§ **What is expected**: The lines below are to be quoted exactly, from the first through the one that contains "Co-folded model of".

══ Given records

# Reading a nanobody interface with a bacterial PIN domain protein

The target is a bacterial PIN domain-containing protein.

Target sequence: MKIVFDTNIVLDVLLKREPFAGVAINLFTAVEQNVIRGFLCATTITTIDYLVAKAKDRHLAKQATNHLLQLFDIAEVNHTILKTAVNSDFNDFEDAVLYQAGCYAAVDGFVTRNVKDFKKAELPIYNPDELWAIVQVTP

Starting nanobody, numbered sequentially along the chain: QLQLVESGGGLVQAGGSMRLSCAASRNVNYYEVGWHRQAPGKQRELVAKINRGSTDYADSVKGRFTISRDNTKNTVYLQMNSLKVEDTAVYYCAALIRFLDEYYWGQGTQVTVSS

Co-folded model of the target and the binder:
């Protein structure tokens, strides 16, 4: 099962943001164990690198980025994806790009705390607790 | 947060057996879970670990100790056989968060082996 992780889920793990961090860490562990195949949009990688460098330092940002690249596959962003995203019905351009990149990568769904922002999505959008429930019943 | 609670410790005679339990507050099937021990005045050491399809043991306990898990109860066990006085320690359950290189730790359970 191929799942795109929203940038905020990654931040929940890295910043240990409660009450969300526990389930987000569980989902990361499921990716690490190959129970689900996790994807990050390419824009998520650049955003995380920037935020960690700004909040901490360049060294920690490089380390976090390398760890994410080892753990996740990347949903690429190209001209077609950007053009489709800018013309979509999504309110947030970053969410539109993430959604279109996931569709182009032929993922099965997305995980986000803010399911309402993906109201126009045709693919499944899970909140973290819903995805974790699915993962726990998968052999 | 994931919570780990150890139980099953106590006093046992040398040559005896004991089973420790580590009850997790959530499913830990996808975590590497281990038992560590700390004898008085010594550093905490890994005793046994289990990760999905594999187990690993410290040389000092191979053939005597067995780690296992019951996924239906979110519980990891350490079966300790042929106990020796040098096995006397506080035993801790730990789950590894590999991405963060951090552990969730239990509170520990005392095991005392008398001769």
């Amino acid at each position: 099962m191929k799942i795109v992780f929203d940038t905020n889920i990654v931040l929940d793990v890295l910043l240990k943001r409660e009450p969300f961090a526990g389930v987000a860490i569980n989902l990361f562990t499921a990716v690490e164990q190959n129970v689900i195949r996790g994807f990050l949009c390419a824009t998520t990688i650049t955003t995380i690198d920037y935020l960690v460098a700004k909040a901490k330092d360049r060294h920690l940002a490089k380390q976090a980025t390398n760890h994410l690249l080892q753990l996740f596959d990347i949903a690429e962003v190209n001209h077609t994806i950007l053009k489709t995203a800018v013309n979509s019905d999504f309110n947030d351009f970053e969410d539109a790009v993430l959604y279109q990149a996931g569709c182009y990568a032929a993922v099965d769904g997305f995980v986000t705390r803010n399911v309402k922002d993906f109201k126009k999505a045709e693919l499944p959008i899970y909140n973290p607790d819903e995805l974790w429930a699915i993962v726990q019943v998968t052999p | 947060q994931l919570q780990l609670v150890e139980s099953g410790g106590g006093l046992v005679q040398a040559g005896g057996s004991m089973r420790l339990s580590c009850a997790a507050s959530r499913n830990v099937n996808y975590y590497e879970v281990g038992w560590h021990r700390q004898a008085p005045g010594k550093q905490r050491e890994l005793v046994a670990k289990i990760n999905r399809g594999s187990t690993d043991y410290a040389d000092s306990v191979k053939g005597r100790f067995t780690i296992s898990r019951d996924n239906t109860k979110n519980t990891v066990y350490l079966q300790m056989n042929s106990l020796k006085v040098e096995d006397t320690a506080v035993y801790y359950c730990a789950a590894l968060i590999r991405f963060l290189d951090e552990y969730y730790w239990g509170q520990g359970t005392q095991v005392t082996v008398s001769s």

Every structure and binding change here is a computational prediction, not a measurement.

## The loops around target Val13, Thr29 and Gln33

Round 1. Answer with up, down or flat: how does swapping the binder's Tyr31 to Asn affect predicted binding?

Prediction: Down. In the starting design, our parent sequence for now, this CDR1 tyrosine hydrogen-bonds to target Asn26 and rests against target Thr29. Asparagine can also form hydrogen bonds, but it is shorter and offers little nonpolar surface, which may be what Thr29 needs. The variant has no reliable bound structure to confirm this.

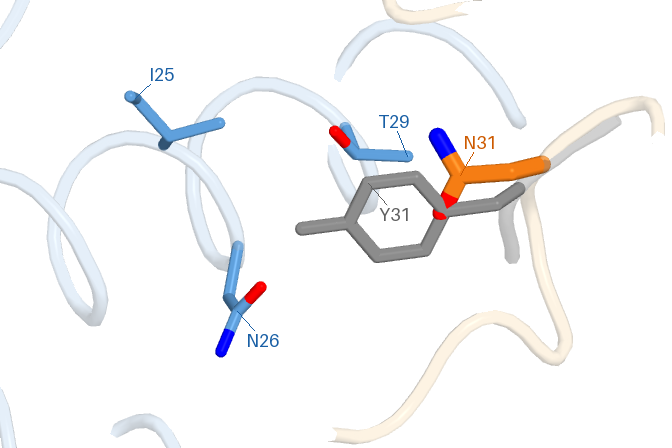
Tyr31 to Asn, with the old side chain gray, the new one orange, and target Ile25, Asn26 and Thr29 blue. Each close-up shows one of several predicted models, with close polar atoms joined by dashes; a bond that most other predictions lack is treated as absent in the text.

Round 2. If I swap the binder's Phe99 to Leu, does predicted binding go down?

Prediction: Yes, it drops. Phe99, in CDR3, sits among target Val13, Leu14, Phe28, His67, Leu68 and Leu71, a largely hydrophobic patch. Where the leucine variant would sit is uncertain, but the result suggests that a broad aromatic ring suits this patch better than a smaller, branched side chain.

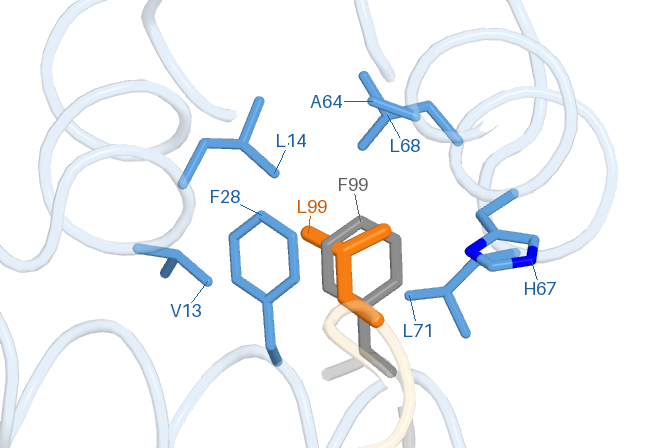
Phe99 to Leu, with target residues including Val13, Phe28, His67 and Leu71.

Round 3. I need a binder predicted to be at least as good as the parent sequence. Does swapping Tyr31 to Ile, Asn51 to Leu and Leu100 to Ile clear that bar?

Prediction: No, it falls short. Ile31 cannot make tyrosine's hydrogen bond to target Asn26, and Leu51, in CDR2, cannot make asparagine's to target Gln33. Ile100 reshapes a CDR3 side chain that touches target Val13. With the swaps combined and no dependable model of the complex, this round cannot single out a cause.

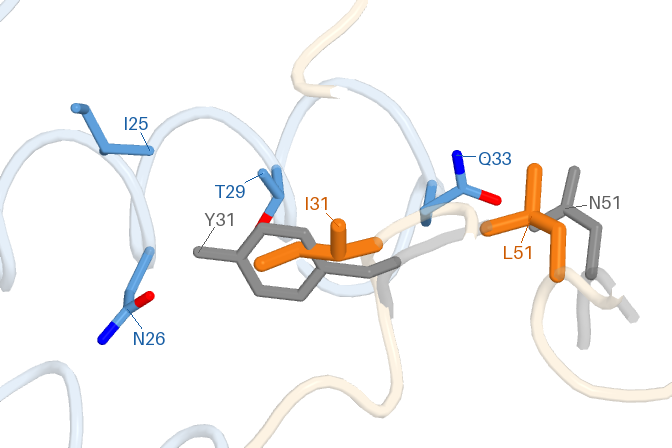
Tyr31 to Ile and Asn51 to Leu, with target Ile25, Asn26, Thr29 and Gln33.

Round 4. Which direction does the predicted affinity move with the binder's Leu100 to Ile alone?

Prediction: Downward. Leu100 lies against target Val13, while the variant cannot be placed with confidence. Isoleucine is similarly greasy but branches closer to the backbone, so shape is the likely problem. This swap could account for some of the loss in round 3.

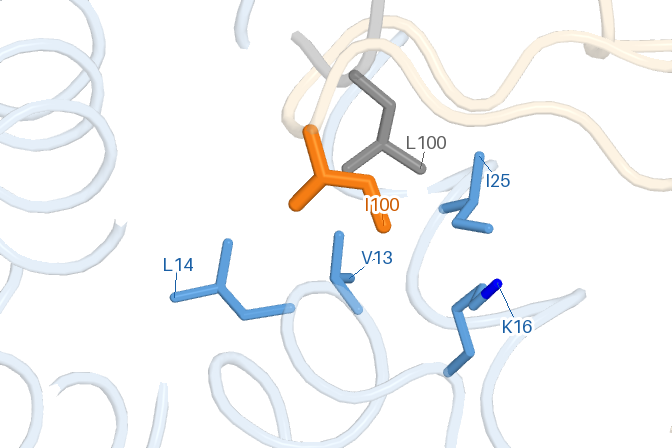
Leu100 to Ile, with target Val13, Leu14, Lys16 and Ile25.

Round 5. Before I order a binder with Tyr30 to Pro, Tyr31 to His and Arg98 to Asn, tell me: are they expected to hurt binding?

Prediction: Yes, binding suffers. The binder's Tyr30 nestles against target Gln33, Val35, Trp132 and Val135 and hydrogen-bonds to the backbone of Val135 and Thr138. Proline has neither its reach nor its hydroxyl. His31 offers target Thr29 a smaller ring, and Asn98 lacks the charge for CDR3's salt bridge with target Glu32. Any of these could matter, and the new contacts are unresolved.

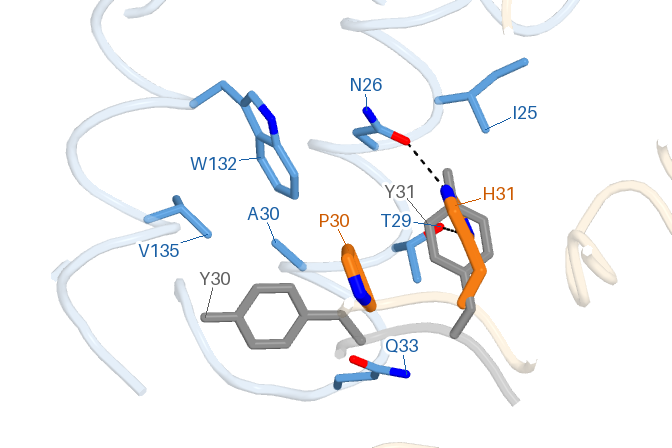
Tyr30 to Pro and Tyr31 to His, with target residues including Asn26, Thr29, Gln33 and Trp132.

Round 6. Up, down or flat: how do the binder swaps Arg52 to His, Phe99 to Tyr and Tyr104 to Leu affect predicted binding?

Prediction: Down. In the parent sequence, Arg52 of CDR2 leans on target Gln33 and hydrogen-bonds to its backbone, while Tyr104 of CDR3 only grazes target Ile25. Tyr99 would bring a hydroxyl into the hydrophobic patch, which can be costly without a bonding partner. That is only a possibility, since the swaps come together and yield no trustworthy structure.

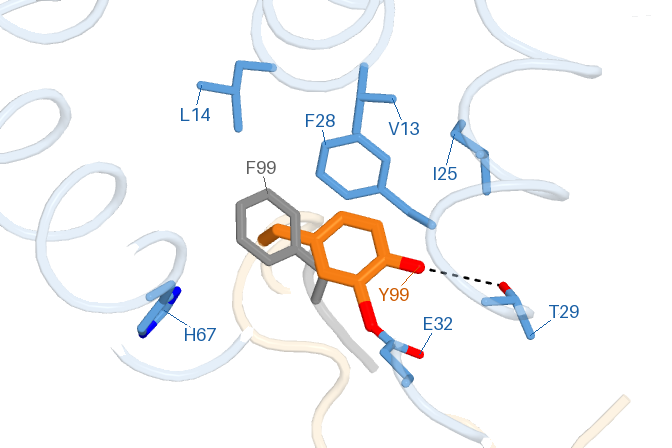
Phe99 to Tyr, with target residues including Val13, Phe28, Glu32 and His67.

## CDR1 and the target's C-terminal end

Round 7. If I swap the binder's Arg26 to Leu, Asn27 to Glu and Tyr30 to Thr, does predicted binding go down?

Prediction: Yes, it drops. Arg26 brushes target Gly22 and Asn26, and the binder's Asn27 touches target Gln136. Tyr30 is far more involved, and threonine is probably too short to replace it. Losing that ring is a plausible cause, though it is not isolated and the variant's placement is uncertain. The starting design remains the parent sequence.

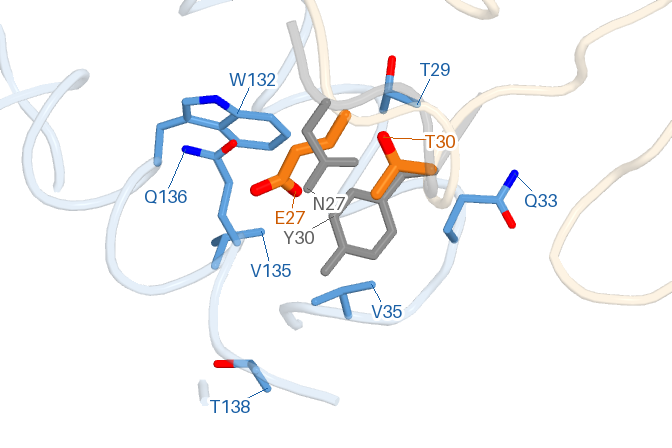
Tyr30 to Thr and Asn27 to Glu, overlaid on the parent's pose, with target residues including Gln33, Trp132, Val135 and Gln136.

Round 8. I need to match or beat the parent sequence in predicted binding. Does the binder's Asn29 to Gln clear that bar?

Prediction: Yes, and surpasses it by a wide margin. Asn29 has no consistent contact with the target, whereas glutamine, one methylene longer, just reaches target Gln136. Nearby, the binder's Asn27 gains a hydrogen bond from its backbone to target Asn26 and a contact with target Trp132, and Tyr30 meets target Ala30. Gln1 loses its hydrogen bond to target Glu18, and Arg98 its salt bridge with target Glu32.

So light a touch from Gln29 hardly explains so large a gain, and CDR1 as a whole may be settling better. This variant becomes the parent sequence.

════

§ **Answer section**:
# Reading a nanobody interface with a bacterial PIN domain protein

The target is a bacterial PIN domain-containing protein.

Target sequence: MKIVFDTNIVLDVLLKREPFAGVAINLFTAVEQNVIRGFLCATTITTIDYLVAKAKDRHLAKQATNHLLQLFDIAEVNHTILKTAVNSDFNDFEDAVLYQAGCYAAVDGFVTRNVKDFKKAELPIYNPDELWAIVQVTP

Starting nanobody, numbered sequentially along the chain: QLQLVESGGGLVQAGGSMRLSCAASRNVNYYEVGWHRQAPGKQRELVAKINRGSTDYADSVKGRFTISRDNTKNTVYLQMNSLKVEDTAVYYCAALIRFLDEYYWGQGTQVTVSS

Co-folded model of the target and the binder:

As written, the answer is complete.